2.4. Functional Evaluation of Vδ1 γδ T cells
The enriched Vδ1 γδ T cells were incubated in the presence of IL-23 (10 ng/ml) under 37°C, 5%CO2 for 48 hours ,followed by functional evaluation including proliferation, activation and cytokine producing capability.
Proliferation
Cell Counting Kit -8 (CCK-8) Assay was used to evaluate the enriched Vδ1
γδ T cells’ proliferation. Briefly, the cells were seeded at 4×103 cells/well in 96-well plates, then incubated at 37 °C for 24 h in a total volume of 100 μl medium. The cells were added with 10μl CCK8/well and cultured at 37°C,5% for 8 hours. The absorbance value at 450nm was measured on a Thermomax Microplate Reader (Menlo Park, CA, U.S.A). The proliferation response was expressed as the OD value of mean±standard deviation (SD) of triplicate determinations.
Activation
Vδ1γδT cells were stained with PE conjugated anti-CD69 mAb or anti-CD62L mAb (100ul antibodies per 1´108 cells, incubated with IL-23 and TLR4 at 4°C for 30 min) . The expression of CD69 and CD62L on Vδ1γδT cells was determined by FACS as described previously【10, 13】.

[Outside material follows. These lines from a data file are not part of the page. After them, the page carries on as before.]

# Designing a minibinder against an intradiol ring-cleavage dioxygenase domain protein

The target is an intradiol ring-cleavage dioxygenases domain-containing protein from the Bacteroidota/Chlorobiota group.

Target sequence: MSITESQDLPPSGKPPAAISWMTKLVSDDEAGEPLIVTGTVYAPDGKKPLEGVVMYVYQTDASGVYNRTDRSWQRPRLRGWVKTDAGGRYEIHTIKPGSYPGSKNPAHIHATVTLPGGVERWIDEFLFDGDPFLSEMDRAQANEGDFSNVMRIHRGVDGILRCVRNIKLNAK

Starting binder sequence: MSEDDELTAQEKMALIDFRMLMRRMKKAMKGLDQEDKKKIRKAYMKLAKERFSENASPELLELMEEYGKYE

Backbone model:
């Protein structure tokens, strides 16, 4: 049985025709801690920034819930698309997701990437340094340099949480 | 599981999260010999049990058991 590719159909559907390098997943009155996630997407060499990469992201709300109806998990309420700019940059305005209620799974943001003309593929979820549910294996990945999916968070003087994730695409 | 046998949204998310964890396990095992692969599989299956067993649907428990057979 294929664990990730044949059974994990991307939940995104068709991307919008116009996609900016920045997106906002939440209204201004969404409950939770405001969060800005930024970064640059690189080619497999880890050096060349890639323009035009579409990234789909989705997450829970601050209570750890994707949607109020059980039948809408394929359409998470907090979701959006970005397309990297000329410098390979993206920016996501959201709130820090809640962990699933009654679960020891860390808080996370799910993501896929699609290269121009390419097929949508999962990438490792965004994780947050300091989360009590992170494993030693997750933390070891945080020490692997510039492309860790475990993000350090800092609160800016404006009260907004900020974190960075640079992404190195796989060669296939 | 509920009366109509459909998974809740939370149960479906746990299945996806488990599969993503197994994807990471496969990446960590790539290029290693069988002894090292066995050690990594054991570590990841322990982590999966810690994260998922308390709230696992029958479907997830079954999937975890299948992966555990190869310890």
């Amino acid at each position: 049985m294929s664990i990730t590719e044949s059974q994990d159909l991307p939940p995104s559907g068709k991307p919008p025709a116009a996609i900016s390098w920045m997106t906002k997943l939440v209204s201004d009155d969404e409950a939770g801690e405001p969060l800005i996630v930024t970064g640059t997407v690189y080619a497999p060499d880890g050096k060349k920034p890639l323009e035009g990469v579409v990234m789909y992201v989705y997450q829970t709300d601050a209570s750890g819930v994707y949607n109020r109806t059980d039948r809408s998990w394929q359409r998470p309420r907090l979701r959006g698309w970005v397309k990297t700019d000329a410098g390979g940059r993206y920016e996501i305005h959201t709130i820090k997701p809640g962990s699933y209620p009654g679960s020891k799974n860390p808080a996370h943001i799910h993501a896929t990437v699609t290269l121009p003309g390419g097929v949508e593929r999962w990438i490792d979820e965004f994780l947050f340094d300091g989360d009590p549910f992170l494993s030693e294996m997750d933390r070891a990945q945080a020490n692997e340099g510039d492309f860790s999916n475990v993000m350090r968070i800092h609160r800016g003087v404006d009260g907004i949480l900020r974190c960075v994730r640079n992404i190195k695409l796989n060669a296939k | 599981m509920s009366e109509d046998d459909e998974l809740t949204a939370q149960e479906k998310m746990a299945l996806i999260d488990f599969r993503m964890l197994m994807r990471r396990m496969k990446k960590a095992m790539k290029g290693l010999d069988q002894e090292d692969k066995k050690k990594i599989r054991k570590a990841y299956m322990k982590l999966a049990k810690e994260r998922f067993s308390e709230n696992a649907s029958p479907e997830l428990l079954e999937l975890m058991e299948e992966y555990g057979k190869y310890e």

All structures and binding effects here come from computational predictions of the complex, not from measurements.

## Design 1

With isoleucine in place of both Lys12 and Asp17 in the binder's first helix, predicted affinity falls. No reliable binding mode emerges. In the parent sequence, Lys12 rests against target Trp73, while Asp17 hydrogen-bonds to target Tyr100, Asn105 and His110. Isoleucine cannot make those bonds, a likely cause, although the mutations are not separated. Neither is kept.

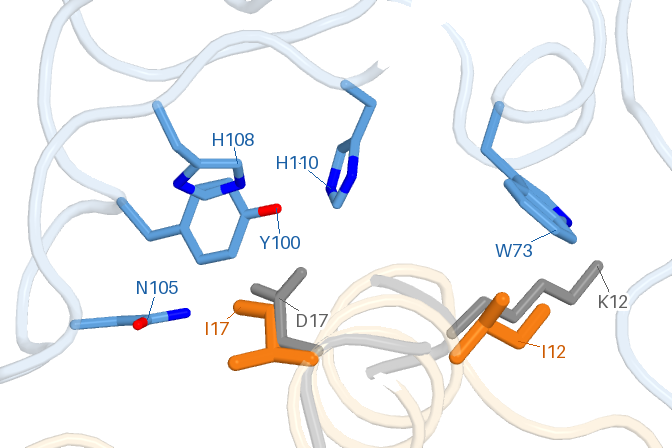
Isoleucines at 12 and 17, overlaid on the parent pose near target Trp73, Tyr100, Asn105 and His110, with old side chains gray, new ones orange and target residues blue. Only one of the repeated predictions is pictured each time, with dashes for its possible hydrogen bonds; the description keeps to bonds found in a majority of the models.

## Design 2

Production of proinflammatory cytokines
The concentration of IFNγ and IL-17 in the supernatants from the cultured Vd1 γδ T cells and the colonic tissue were measured by ELISA in accordance with the manufacture’s instruction. Briefly, the supernatant from cultured cells and tissues were removed and replaced with fresh media (RPMI-1640) and were then returned to standard culture conditions for 24hours. Subsequently, the IL-17 protein of cell supernatant was analyzed by IL-17 high-sensitivity (0.25–16pg/mL sensitivity range) ELISA kit (R&D Systems, Minneapolis, Minnesota, USA) according to the manufacturer’s protocol.
2.5. Statistics analysis
Experimental data were analyzed with Kolmogorov-Smirnov test by SPSS software to explore whether data complied with a normal distribution. The result of K-S analysis indicated a normality distribution of all data. The unpaired Student’s t-test was used to compare differences between two groups (SPSS 19.0 software). Data were expressed as the mean ± standard error of the mean. Values in the same row with different superscripts are significant (P < 0.05), while values with same superscripts are not significant (P > 0.05).